Improved Parametric FITS for the Helium Dihydride AB Initio Energy Surface

A brief history of the development of ab initio calculations for the HeH_2 quasi -molecule energy surface, and the parametric fits to these ab initio calculations, is presented. The concept of "physical reasonableness" of the parametric fit, and requirements for meeting it, is then discussed. Several new improved parametric fits for the energy surface, meeting these requirements, are then proposed. One fit extends the Russek-Garcia parametric fit for the deep repulsion region to include r-dependent parameters, resulting in a more physically reasonable fit with smaller average error.
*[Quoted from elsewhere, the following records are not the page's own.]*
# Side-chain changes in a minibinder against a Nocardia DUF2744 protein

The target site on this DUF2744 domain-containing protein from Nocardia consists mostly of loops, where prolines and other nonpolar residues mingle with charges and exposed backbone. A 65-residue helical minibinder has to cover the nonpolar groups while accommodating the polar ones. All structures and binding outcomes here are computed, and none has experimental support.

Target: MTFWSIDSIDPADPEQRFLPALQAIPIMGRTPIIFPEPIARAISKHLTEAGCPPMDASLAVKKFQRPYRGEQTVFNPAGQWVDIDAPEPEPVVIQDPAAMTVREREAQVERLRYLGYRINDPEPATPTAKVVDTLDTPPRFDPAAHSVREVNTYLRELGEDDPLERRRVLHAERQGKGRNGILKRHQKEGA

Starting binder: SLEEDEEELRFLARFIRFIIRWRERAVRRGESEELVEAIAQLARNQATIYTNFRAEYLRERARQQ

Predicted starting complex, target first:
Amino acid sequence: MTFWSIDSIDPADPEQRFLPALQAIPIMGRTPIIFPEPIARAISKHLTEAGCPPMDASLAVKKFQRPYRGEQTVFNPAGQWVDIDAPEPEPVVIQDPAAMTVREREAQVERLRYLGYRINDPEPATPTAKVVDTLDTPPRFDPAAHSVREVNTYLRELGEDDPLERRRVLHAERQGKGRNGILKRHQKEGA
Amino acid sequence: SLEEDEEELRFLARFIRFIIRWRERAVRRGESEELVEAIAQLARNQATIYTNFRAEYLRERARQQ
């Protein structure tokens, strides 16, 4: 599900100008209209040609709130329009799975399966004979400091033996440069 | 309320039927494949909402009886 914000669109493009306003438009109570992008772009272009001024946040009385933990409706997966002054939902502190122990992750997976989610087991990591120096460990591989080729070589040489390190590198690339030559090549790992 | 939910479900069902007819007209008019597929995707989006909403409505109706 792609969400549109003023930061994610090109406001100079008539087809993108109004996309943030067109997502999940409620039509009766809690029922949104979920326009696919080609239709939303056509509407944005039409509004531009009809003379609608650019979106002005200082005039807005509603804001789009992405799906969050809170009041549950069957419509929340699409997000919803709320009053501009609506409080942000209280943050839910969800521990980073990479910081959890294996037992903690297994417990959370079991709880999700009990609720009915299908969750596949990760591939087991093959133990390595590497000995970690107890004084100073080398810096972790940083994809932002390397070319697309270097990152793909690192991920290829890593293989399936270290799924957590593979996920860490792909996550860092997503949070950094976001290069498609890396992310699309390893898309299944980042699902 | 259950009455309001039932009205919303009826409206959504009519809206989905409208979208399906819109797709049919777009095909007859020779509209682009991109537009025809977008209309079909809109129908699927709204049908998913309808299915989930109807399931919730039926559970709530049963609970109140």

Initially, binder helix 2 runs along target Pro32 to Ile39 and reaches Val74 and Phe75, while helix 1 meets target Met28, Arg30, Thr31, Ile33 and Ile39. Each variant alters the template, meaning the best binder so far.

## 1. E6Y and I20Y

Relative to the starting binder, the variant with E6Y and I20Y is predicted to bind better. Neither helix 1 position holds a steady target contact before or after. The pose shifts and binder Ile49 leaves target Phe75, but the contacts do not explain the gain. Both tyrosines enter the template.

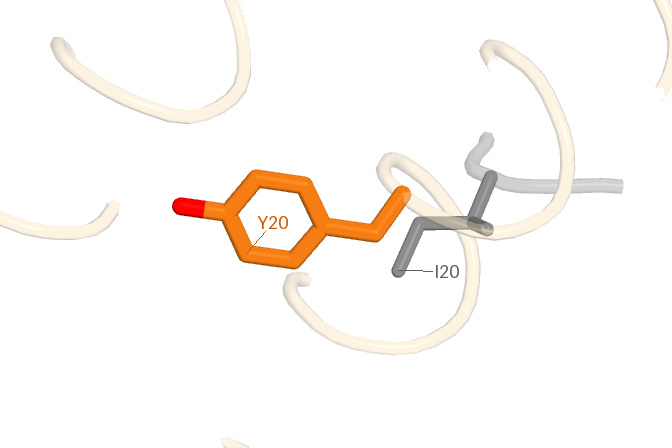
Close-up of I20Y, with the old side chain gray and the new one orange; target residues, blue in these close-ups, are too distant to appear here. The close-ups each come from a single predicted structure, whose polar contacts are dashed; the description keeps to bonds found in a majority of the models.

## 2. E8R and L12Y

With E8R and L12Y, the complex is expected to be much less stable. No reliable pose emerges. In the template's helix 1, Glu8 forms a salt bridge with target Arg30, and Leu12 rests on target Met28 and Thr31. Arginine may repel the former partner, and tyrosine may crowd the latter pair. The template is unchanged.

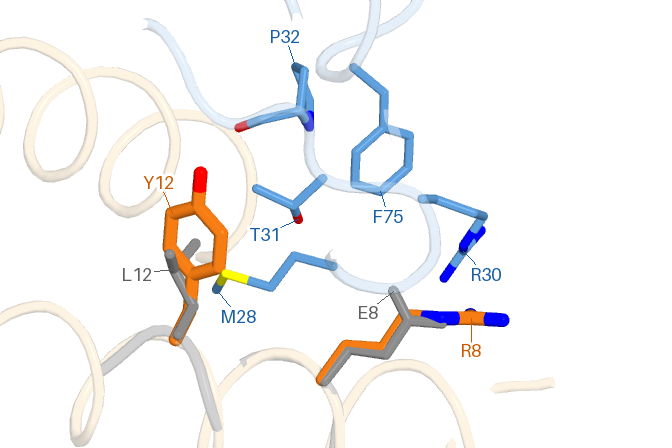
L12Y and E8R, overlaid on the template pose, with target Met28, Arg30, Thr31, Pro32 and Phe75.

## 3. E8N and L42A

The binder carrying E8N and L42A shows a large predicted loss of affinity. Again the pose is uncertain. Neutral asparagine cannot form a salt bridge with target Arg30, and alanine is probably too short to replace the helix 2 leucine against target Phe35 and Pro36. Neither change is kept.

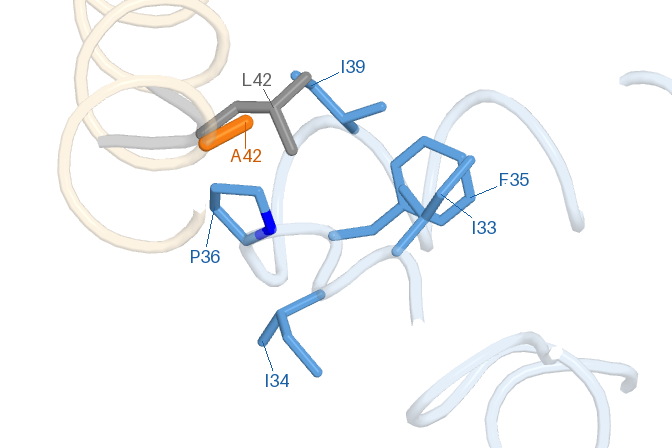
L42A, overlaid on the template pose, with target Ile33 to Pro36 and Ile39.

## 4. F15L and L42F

This improved surface fit is applied to quasi-elastic collisions of He on H _2 in the impulse approximation. Previous classical calculations of the scaled inelastic vibrorotational excitation energy distributions by Jakacky et al are improved with this more accurate parametric fit of the energy surface and with the incorporation of quantum effects in vibrational excitation. It is shown that Sigmund's approach in developing his scaling law is incomplete in so far as the contribution of the three-body interactions to vibrational excitation of the H_2 molecule is concerned. The Sigmund theory is extended to properly take into account r-dependency of three-body interactions. A new, extended, parametric fit for the entire energy surface from essentially 0 <= R <= infty and 1.2 <= r <= 1.6 a.u., where R is the intermolecular spacing and r is the hydrogen bonding length, is also presented. This new fit is physically reasonable in all asymptotic limits, which has not been a property of past fits. This first, full surface parametric fit is based primarily upon a composite of ab initio studies by Russek and Garcia and Meyer, Hariharan and Kutzelnigg. Parametric fits for the H_2(1 ssigma_{g})^2, H_2^+(1ssigma_{g }), H_2^+(2psigma _{u}) and (LiH_2) ^+ energy surfaces are also presented. The new parametric fits for H_2, H _2^+(1ssigma_{g}) are shown to be improvements over the well-known Morse potentials for these surfaces.